[Collected data entries]
● ● ● ● ●
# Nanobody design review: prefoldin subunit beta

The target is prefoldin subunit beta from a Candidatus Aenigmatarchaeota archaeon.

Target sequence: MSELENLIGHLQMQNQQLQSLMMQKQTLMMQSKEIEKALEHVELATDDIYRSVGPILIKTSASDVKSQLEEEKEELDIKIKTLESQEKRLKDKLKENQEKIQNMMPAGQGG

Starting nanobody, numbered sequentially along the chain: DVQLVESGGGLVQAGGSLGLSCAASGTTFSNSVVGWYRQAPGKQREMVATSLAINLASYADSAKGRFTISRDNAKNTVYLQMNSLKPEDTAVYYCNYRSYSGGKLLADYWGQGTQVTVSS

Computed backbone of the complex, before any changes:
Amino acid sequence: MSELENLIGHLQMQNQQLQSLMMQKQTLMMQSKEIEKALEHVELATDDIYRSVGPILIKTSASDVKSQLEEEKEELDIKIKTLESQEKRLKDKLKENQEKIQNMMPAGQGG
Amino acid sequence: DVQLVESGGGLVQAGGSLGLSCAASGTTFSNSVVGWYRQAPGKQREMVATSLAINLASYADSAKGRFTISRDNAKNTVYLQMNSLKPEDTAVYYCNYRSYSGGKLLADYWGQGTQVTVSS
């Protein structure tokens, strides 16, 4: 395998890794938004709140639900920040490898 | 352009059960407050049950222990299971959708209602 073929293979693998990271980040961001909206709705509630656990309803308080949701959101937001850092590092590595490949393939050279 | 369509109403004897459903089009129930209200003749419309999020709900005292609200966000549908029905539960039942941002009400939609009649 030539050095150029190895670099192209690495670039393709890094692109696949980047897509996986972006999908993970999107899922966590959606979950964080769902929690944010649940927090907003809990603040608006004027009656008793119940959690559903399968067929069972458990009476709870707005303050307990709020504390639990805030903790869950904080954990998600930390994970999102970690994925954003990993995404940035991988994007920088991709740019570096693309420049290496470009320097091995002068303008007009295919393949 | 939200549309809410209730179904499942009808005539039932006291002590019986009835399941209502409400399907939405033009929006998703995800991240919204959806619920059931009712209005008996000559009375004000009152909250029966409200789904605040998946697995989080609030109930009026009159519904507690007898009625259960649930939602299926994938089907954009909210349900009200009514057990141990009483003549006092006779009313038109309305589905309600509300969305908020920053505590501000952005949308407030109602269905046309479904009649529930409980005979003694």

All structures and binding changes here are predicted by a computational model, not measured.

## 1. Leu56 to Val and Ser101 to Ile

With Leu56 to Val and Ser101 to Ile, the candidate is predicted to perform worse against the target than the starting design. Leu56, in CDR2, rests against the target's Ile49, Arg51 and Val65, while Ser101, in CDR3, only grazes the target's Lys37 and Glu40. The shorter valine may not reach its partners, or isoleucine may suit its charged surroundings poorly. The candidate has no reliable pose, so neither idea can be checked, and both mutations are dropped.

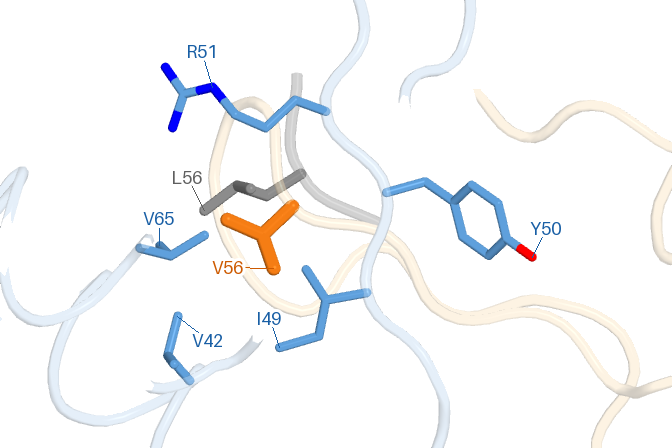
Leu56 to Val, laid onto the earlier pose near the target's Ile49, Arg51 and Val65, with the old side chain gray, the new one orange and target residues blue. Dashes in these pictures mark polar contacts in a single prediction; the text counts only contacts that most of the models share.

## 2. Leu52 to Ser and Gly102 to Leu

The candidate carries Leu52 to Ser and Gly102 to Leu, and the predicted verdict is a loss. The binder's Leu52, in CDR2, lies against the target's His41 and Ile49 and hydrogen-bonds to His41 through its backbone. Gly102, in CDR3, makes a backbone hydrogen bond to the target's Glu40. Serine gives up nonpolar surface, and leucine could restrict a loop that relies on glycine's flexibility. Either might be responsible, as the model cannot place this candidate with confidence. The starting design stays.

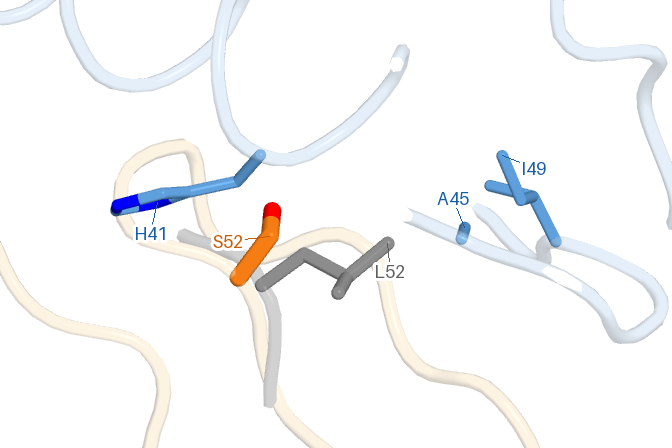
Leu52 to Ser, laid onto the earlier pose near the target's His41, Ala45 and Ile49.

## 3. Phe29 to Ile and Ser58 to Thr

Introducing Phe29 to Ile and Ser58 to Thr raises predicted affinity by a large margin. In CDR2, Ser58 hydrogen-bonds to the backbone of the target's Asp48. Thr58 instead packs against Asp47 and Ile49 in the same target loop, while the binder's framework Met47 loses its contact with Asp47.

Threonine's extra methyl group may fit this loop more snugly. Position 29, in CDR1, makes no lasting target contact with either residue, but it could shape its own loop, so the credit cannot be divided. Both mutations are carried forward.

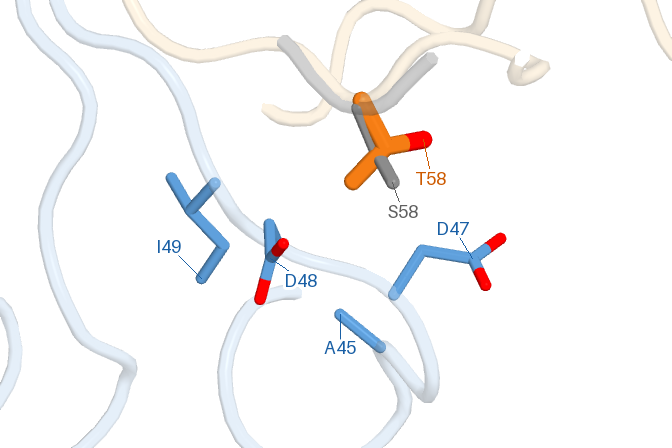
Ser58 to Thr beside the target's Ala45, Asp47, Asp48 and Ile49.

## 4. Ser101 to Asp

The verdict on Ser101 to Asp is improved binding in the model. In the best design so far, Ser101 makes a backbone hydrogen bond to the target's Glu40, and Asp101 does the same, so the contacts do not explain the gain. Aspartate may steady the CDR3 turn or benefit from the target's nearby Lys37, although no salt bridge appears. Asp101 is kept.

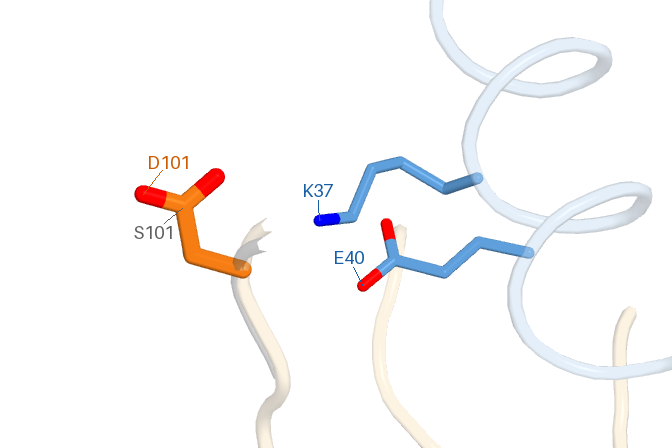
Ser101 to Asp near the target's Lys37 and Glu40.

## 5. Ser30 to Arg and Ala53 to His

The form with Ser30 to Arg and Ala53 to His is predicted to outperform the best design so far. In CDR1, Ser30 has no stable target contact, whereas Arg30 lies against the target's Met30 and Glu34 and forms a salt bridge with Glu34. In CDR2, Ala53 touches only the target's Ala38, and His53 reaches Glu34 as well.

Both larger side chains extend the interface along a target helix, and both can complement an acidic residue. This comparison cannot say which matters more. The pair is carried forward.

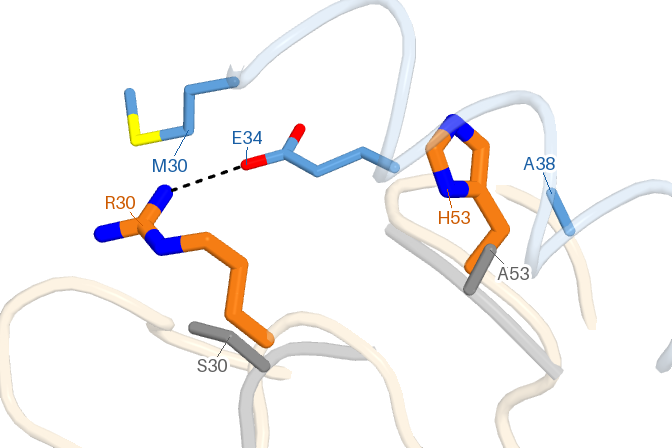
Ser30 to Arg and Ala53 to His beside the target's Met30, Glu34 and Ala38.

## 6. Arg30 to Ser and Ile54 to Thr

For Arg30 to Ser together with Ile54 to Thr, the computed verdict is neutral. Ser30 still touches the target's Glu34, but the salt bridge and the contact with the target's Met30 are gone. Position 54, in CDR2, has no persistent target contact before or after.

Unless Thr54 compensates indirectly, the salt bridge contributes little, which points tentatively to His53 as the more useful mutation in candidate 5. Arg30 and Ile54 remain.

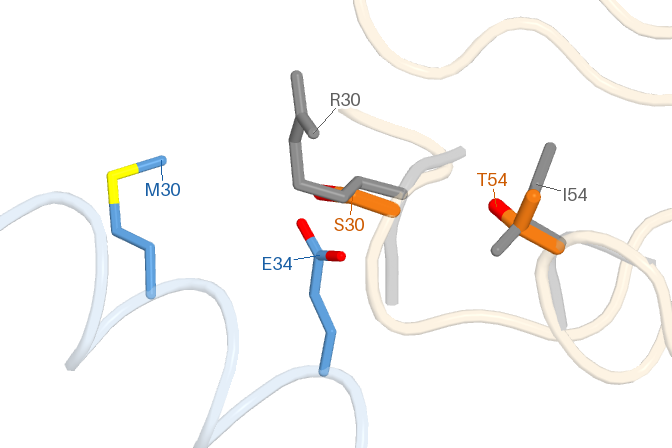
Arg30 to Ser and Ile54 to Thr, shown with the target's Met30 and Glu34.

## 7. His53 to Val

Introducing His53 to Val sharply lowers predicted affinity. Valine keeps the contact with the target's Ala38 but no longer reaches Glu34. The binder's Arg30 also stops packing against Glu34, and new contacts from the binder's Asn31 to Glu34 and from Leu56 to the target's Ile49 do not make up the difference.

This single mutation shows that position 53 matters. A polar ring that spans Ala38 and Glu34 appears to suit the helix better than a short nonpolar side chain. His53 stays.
● ● ● ● ●
**WORK TASK:** Search the records for the string "beside" and return every line in which it occurs.

**ANSWER SECTION:**
Ser58 to Thr beside the target's Ala45, Asp47, Asp48 and Ile49.
Ser30 to Arg and Ala53 to His beside the target's Met30, Glu34 and Ala38.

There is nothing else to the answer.